The differentiation of compound Z-9 from stereoisomer E-9 followed from irradiating 4-H (δ = 7.87 ppm in CDCl₃) and the resulting increase of absorption by 2′-H (δ = 7.07 ppm). Butenolide Z-14 was distinguished from the isomeric structure iso-14 by the occurrence of two olefinic 3-bond H,H couplings (J _{1 ′ ,2 ′} = 11.4 Hz, J _{3 ′ ,2 ′} = 15.8 Hz) rather than one. Monocoupling product Z-16 was differentiated from regioisomer iso-16 by an NOE experiment: irradiation of ortho-H (δ = 7.78-7.83 ppm in CDCl₃) enhanced only the absorption by 1′-H (δ = 6.36 ppm) and not by 1′-H and 3-H as expected for iso-16.

( Z )-4-Bromo-5-( trans -3-phenyl-2-propenylidene)-2(5 H )-furanone ( Z -14): ¹H NMR (300 MHz, CDCl₃): δ = 6.30 (d, J _{1 ′ ,2 ′} = 11.4 Hz, 1′-H), 6.37 (s, 3-H), 6.93 (d, J _{3 ′ ,2 ′} = 15.8 Hz, 3′-H), 7.25-7.41 (m, 2′-H, 2 × meta-H, para-H), 7.50-7.53 (m, 2 × ortho-H). ¹³C NMR (125.7 MHz, CDCl₃): δ = 114.51 (C-1′), 119.11 (C-3), 121.01 (C-2′), 127.40 (2 × C _ortho ), 128.92 (2 × C _meta ), 129.41 (C _para ), 136.11 and 136.19 (C-4, C _ipso ), 140.13 (C-3′), 147.23 (C-5), 166.64 (C-2). Anal. Calcd for C₁₃H₉BrO₂ (276.5): C, 56.34; H, 3.27. Found: C, 56.36; H, 3.19.

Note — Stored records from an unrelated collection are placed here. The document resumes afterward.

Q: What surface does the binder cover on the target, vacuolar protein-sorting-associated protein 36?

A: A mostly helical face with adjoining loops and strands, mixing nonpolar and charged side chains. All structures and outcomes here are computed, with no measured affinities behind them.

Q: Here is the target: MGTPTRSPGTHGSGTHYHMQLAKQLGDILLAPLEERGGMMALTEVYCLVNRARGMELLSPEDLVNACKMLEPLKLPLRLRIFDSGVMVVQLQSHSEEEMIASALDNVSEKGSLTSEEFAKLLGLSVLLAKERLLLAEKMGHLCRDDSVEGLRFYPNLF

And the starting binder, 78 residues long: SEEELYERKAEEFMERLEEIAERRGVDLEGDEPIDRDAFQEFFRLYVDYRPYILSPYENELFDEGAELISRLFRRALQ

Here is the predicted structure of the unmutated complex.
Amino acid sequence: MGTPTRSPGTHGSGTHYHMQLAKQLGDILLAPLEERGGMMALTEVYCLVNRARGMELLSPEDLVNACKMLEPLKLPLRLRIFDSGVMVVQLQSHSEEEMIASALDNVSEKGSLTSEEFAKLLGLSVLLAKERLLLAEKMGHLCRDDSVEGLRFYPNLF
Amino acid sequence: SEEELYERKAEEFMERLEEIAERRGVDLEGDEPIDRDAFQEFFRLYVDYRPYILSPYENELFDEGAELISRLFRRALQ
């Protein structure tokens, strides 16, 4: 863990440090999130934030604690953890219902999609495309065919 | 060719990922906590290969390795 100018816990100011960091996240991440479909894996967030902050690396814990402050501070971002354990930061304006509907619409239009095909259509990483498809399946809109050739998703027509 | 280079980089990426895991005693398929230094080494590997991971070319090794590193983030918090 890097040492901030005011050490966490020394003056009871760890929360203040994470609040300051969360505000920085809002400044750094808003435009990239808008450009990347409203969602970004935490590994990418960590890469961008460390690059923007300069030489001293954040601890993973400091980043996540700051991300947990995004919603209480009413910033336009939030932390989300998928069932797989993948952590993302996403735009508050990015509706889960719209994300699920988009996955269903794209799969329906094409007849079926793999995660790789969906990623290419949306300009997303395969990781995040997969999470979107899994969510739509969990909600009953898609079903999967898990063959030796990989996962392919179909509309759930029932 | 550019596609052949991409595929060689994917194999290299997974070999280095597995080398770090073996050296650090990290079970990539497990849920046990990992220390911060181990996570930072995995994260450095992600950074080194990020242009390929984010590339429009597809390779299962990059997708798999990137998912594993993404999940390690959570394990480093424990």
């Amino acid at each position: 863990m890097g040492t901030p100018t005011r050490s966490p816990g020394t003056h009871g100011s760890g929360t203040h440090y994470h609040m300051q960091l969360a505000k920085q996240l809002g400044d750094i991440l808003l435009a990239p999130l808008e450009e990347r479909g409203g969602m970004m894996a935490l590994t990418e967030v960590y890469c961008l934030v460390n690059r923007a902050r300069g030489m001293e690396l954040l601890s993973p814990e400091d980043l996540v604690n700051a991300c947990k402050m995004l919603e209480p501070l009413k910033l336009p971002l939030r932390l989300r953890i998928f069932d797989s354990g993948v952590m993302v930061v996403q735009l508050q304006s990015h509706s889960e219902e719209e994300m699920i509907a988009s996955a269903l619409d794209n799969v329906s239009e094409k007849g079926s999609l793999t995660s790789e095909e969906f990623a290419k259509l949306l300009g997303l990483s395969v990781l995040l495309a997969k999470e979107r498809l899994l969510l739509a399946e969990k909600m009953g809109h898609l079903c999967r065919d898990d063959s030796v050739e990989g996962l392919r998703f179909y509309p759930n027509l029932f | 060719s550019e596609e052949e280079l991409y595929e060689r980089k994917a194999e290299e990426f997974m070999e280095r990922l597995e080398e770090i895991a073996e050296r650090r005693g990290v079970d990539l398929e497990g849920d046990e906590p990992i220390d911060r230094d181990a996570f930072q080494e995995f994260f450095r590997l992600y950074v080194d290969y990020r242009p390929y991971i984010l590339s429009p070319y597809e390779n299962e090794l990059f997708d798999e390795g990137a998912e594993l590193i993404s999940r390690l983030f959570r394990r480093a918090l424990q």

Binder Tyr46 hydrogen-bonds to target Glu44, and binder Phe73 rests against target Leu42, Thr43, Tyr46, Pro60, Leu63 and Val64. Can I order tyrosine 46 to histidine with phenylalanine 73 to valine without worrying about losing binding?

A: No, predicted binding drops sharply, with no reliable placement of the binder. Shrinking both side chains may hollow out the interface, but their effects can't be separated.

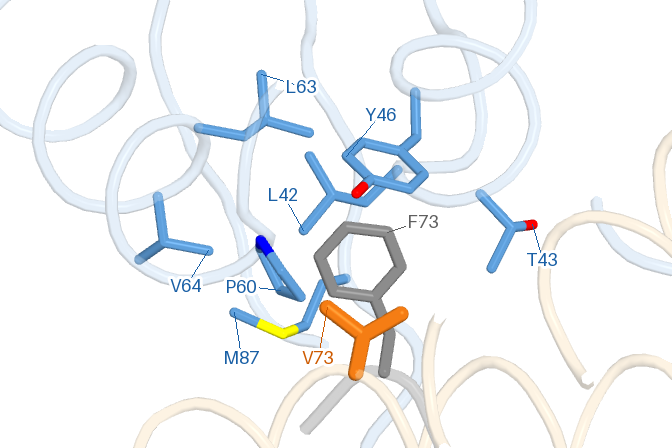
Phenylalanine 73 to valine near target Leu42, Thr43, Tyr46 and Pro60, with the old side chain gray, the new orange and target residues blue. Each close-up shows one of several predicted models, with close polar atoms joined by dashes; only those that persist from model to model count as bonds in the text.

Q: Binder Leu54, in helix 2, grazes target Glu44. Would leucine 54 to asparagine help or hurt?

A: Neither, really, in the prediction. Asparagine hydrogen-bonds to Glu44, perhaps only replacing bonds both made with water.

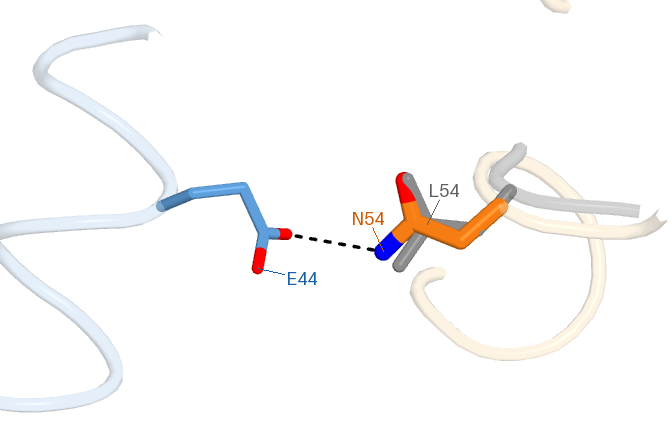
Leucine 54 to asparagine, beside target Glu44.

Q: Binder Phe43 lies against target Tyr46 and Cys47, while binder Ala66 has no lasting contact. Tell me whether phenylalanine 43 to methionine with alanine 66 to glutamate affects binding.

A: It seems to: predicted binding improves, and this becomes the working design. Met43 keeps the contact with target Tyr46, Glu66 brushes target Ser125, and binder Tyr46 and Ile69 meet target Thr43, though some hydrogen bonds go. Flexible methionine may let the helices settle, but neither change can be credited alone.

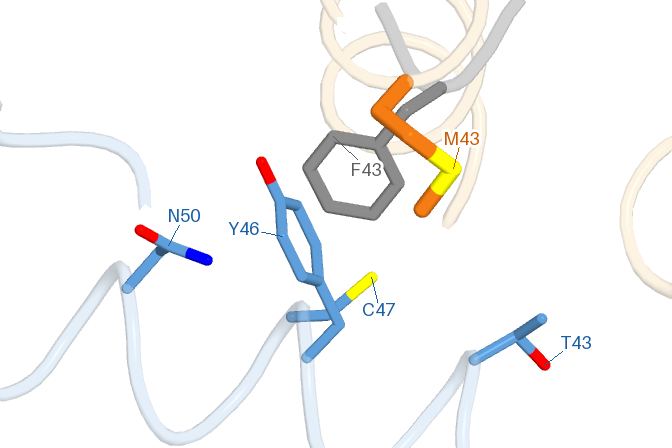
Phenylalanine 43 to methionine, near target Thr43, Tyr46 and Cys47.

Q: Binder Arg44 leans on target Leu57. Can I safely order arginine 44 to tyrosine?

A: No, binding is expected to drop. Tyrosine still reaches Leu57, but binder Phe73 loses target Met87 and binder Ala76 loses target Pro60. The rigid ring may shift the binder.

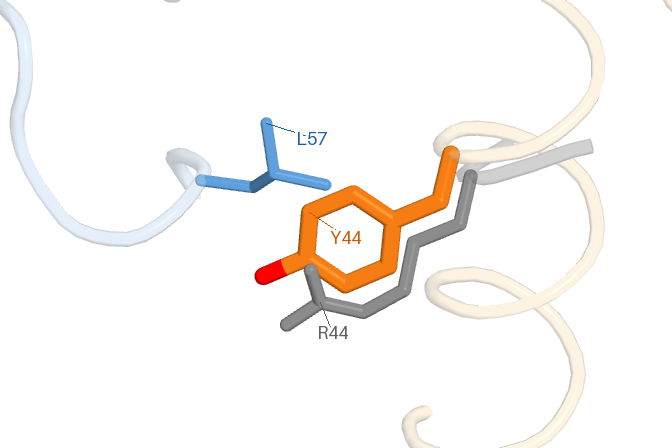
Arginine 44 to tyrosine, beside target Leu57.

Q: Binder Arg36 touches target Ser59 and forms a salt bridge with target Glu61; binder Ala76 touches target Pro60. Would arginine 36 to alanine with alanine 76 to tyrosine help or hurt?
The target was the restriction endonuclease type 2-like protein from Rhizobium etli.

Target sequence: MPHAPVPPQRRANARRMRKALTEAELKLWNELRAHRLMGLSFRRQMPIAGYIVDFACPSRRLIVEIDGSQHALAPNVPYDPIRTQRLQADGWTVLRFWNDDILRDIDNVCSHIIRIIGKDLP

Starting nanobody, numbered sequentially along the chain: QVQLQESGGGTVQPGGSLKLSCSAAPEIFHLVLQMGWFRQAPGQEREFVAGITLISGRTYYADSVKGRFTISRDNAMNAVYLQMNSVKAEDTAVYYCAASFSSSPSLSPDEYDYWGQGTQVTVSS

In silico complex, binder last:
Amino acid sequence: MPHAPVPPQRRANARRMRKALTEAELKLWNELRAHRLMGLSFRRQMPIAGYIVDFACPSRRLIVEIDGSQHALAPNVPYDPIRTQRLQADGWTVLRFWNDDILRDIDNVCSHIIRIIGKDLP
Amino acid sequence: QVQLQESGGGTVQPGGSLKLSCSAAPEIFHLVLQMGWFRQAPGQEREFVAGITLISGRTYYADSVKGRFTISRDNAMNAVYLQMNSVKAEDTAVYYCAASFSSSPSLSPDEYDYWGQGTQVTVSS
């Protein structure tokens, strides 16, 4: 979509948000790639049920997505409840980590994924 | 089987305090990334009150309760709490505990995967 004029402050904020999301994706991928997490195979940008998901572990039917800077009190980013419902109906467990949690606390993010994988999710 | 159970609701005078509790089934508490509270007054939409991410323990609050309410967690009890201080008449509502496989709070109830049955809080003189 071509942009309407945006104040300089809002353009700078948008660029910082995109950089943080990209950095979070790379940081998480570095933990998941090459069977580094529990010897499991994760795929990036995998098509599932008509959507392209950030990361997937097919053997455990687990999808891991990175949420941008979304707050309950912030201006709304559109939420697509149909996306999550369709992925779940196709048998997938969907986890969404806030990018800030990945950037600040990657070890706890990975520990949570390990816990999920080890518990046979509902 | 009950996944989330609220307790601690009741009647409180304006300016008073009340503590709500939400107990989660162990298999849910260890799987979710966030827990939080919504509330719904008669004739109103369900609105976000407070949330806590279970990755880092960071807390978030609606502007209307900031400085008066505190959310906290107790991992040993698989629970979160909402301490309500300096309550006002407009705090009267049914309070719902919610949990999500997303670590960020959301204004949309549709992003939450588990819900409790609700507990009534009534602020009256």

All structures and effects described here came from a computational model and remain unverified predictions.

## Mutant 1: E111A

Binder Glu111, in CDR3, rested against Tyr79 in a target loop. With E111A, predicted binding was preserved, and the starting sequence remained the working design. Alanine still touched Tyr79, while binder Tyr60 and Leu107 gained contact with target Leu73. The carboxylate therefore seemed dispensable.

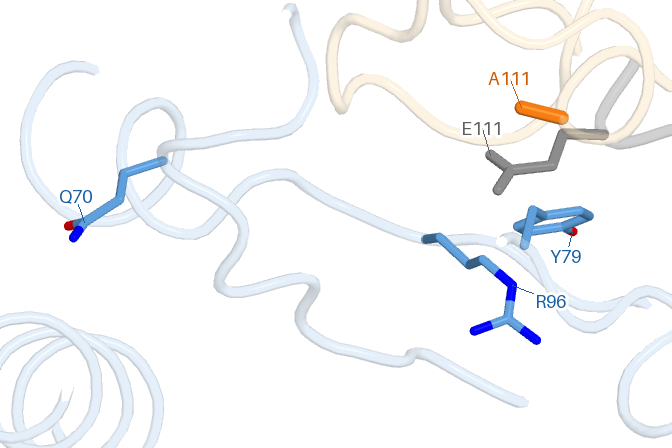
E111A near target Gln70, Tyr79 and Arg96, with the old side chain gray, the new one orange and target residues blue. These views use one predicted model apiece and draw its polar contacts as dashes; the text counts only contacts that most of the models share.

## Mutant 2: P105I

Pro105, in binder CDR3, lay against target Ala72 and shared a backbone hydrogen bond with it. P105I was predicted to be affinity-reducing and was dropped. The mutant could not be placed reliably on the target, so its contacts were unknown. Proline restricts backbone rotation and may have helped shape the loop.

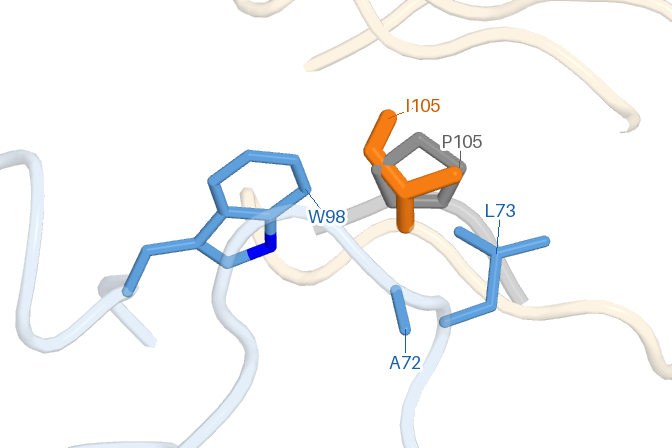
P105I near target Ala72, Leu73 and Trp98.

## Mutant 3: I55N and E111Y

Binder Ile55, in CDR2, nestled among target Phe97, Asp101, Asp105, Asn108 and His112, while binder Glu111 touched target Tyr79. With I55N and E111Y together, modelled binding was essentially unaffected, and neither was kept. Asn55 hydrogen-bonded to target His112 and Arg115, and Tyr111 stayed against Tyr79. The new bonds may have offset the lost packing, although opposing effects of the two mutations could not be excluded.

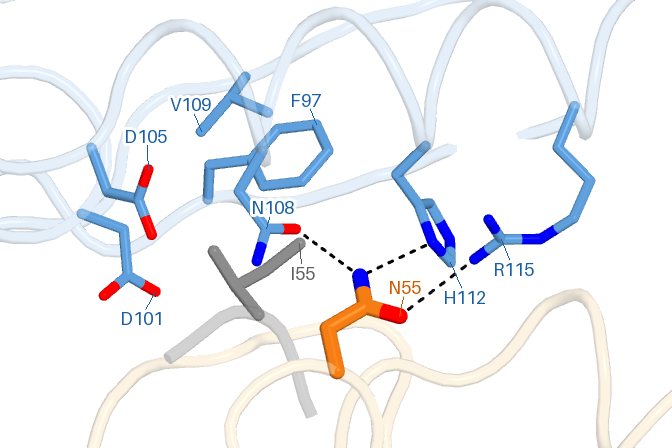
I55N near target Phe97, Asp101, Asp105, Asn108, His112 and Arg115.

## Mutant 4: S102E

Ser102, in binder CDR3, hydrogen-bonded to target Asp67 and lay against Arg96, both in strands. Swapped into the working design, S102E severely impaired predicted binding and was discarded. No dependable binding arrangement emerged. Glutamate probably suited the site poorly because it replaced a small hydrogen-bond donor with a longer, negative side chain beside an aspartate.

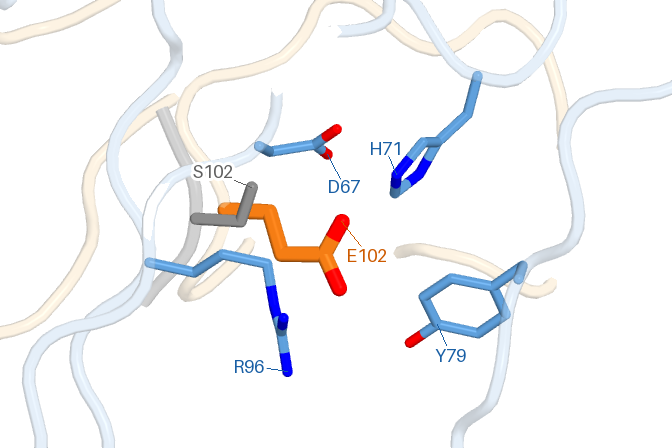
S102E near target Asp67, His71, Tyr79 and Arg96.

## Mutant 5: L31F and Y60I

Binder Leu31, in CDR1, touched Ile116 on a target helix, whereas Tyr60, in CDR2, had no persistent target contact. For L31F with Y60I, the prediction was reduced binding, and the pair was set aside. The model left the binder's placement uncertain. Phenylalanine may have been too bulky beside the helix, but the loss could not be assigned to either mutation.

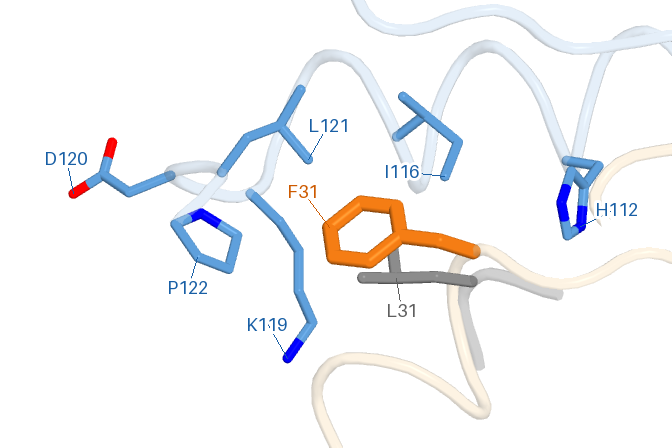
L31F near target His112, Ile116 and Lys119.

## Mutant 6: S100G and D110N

( Z )-5-(1-Bromo-1-phenylmethylene)-2(5 H )-furanone ( Z -11): ¹H NMR (300 MHz, CDCl₃): δ = 6.31 (d, J _3,4 = 5.6 Hz, 3-H), 7.41-7.49 (m, C₆H₅ and 4-H). ¹³C NMR (75.4 MHz, CDCl₃): δ = 110.88 (C-1′), 120.80 (C-3), 128.75 and 130.11 (2 × C _ortho , 2 × C _meta ), 130.23 (C _para ), 135.39 (C _ipso ), 140.88 (C-4), 149.10 (C-5), 168.46 (C-2). Anal. Calcd for C₁₁H₇BrO₂ (250.5): C, 52.62; H, 2.81. Found: C, 52.66; H, 2.70.

While we debrominated 1,1-dibromoolefin 2 using Pd(PPh₃)₄ and HSnBu₃ (ÆZ-10, Scheme [4] ) the same reagents [30] or variations thereof [Pd(PPh₃)₄/HSiEt₃ or HSi(SiMe₃)₃ or NH₄HCO₂; Pd(dba)₂ or NiCl₂(PPh₃)₂/HSnBu₃] failed to reduce 1,3-dibromodiene Z-5 due to inertness (15 was not formed, Scheme [5] ).

The C^{1 ′} = C^γ configuration of debromination product E-8 followed from the NOE’s induced by irradiating, in CDCl₃ solution, 4-H (δ = 7.84 ppm): The absorption of 1′-H (δ = 6.50 ppm) remained unaltered while the absorption of 2′-H (δ = 7.02 ppm) increased. In Z-8 an analogous assignment was impossible because the resonances of 4-H and 2′-H overlapped. The C^{1 ′} = C^γ configurations of the debromination products E-12 and Z-12 were established by the absence(presence) of an NOE at 1′-H (δ = 6.81 ppm and δ = 6.03 ppm, respectively, in CDCl₃) when irradiating 4-H (δ = 7.82 ppm and δ = 7.49 ppm, respectively).